**WHAT YOU WILL DO**
Each record below needs to be written out exactly as it appears.

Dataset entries
━━━━━━━━━━

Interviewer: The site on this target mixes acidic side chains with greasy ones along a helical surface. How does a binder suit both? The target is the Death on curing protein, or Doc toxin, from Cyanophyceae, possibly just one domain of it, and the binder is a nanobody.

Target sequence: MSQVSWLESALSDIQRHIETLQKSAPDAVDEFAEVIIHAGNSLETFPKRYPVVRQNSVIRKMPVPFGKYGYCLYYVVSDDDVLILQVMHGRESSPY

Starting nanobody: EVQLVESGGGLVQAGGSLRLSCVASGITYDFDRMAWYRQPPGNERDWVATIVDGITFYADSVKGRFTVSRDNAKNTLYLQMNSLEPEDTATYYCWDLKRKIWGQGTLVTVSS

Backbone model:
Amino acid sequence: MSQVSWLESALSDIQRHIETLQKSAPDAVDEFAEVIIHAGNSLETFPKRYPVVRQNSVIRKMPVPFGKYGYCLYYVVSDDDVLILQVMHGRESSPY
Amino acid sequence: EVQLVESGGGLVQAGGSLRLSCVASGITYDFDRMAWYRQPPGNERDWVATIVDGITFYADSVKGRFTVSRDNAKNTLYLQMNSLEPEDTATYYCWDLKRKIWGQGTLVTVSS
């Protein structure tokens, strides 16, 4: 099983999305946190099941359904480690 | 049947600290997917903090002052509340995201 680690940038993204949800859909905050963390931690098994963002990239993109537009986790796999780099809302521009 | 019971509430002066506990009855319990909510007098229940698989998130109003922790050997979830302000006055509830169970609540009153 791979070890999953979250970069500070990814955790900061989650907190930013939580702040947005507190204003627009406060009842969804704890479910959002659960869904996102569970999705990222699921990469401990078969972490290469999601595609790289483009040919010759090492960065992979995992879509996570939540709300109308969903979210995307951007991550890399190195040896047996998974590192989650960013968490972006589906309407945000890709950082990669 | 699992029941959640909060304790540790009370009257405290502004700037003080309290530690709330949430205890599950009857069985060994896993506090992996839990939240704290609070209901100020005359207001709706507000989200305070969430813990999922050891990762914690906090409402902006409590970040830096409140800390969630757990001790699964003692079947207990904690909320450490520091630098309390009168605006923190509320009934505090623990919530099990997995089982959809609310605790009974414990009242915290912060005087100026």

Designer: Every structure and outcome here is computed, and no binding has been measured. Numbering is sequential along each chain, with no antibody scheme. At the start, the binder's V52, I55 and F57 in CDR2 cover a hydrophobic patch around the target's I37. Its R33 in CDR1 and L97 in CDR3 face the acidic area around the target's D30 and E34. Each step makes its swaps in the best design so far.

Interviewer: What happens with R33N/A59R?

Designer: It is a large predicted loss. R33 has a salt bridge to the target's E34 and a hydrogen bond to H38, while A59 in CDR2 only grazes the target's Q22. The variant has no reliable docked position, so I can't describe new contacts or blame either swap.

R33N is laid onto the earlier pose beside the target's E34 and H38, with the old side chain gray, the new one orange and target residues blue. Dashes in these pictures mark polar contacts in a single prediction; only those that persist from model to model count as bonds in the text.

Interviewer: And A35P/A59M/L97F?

━━━━━━━━━━

**TASK OUTPUT**
Interviewer: The site on this target mixes acidic side chains with greasy ones along a helical surface. How does a binder suit both? The target is the Death on curing protein, or Doc toxin, from Cyanophyceae, possibly just one domain of it, and the binder is a nanobody.

Target sequence: MSQVSWLESALSDIQRHIETLQKSAPDAVDEFAEVIIHAGNSLETFPKRYPVVRQNSVIRKMPVPFGKYGYCLYYVVSDDDVLILQVMHGRESSPY

Starting nanobody: EVQLVESGGGLVQAGGSLRLSCVASGITYDFDRMAWYRQPPGNERDWVATIVDGITFYADSVKGRFTVSRDNAKNTLYLQMNSLEPEDTATYYCWDLKRKIWGQGTLVTVSS

Backbone model:
Amino acid sequence: MSQVSWLESALSDIQRHIETLQKSAPDAVDEFAEVIIHAGNSLETFPKRYPVVRQNSVIRKMPVPFGKYGYCLYYVVSDDDVLILQVMHGRESSPY
Amino acid sequence: EVQLVESGGGLVQAGGSLRLSCVASGITYDFDRMAWYRQPPGNERDWVATIVDGITFYADSVKGRFTVSRDNAKNTLYLQMNSLEPEDTATYYCWDLKRKIWGQGTLVTVSS
């Protein structure tokens, strides 16, 4: 099983999305946190099941359904480690 | 049947600290997917903090002052509340995201 680690940038993204949800859909905050963390931690098994963002990239993109537009986790796999780099809302521009 | 019971509430002066506990009855319990909510007098229940698989998130109003922790050997979830302000006055509830169970609540009153 791979070890999953979250970069500070990814955790900061989650907190930013939580702040947005507190204003627009406060009842969804704890479910959002659960869904996102569970999705990222699921990469401990078969972490290469999601595609790289483009040919010759090492960065992979995992879509996570939540709300109308969903979210995307951007991550890399190195040896047996998974590192989650960013968490972006589906309407945000890709950082990669 | 699992029941959640909060304790540790009370009257405290502004700037003080309290530690709330949430205890599950009857069985060994896993506090992996839990939240704290609070209901100020005359207001709706507000989200305070969430813990999922050891990762914690906090409402902006409590970040830096409140800390969630757990001790699964003692079947207990904690909320450490520091630098309390009168605006923190509320009934505090623990919530099990997995089982959809609310605790009974414990009242915290912060005087100026």

Designer: Every structure and outcome here is computed, and no binding has been measured. Numbering is sequential along each chain, with no antibody scheme. At the start, the binder's V52, I55 and F57 in CDR2 cover a hydrophobic patch around the target's I37. Its R33 in CDR1 and L97 in CDR3 face the acidic area around the target's D30 and E34. Each step makes its swaps in the best design so far.

Interviewer: What happens with R33N/A59R?

Designer: It is a large predicted loss. R33 has a salt bridge to the target's E34 and a hydrogen bond to H38, while A59 in CDR2 only grazes the target's Q22. The variant has no reliable docked position, so I can't describe new contacts or blame either swap.

R33N is laid onto the earlier pose beside the target's E34 and H38, with the old side chain gray, the new one orange and target residues blue. Dashes in these pictures mark polar contacts in a single prediction; only those that persist from model to model count as bonds in the text.

Interviewer: And A35P/A59M/L97F?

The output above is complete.